Your task ▸
Go through the entries below. Copy each line in which "methionine" appears.

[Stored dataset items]

┌──

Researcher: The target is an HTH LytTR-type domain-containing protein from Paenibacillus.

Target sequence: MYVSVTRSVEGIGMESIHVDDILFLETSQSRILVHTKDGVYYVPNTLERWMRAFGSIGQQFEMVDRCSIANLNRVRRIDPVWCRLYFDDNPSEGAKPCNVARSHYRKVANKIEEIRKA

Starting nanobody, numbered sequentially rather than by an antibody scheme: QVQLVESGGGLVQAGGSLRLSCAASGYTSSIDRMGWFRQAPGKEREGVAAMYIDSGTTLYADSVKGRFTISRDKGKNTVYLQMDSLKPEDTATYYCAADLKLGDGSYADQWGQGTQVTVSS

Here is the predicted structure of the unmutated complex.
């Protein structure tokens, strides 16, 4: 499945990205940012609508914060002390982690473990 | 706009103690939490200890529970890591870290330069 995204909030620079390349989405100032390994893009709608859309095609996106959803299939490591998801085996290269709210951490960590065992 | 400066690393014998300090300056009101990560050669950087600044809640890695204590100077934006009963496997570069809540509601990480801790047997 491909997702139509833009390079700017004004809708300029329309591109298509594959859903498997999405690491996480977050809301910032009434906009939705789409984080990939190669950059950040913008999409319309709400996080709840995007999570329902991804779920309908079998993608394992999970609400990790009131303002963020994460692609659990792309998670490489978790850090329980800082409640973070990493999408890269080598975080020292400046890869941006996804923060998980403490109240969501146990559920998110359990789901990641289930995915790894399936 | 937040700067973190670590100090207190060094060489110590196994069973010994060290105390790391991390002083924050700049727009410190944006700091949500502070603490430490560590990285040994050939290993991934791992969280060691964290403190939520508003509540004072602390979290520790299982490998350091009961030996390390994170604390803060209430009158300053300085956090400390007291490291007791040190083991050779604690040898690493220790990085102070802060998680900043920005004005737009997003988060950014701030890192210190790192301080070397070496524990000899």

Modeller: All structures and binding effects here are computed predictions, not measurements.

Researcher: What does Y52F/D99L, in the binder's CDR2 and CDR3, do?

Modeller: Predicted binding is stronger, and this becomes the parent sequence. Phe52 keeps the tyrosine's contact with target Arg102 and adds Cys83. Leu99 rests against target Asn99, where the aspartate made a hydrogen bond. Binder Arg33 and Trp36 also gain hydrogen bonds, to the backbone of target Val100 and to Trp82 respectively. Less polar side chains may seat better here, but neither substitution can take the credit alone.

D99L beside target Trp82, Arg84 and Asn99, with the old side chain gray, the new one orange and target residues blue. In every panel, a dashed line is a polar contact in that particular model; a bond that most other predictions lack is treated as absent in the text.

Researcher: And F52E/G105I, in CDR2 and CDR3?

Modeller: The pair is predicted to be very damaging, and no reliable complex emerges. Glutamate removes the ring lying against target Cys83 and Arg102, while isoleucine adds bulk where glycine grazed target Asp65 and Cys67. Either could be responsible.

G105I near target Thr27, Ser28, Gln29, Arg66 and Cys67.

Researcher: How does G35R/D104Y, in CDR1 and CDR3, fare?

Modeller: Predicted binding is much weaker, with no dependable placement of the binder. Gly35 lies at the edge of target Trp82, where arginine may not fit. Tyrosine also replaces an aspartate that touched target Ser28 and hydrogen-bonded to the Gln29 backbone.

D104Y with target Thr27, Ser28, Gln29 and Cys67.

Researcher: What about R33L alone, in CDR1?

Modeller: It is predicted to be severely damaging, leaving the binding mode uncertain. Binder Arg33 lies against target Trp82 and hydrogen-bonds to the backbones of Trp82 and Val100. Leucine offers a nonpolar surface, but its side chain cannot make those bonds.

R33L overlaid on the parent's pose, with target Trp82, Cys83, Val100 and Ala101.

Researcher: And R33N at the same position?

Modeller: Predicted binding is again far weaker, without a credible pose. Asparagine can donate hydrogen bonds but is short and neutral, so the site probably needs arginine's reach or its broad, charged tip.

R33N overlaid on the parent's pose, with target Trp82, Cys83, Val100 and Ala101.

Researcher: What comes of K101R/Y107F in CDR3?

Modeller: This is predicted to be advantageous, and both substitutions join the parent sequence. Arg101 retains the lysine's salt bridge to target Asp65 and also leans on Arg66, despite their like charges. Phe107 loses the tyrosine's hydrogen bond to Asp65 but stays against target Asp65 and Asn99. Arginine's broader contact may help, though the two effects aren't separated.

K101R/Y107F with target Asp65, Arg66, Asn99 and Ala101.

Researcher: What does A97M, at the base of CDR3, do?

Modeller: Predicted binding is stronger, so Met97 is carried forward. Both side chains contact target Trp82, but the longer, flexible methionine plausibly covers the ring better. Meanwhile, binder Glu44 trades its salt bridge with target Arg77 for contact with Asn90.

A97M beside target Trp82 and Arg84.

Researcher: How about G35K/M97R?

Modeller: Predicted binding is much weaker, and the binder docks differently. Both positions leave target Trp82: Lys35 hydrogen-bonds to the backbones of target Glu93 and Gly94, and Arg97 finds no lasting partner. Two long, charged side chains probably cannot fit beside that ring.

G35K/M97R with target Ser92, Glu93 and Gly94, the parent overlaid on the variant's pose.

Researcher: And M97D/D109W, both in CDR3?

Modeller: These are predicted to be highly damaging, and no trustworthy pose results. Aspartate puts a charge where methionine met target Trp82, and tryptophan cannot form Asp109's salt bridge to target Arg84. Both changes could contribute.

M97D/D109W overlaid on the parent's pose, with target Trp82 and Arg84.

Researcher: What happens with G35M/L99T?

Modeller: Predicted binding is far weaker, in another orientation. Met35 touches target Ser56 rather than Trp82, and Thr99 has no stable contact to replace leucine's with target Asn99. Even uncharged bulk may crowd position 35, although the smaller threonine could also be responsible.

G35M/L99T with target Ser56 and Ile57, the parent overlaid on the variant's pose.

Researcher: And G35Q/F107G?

└──

Answer space ▸
Modeller: Predicted binding is stronger, so Met97 is carried forward. Both side chains contact target Trp82, but the longer, flexible methionine plausibly covers the ring better. Meanwhile, binder Glu44 trades its salt bridge with target Arg77 for contact with Asn90.
Modeller: These are predicted to be highly damaging, and no trustworthy pose results. Aspartate puts a charge where methionine met target Trp82, and tryptophan cannot form Asp109's salt bridge to target Arg84. Both changes could contribute.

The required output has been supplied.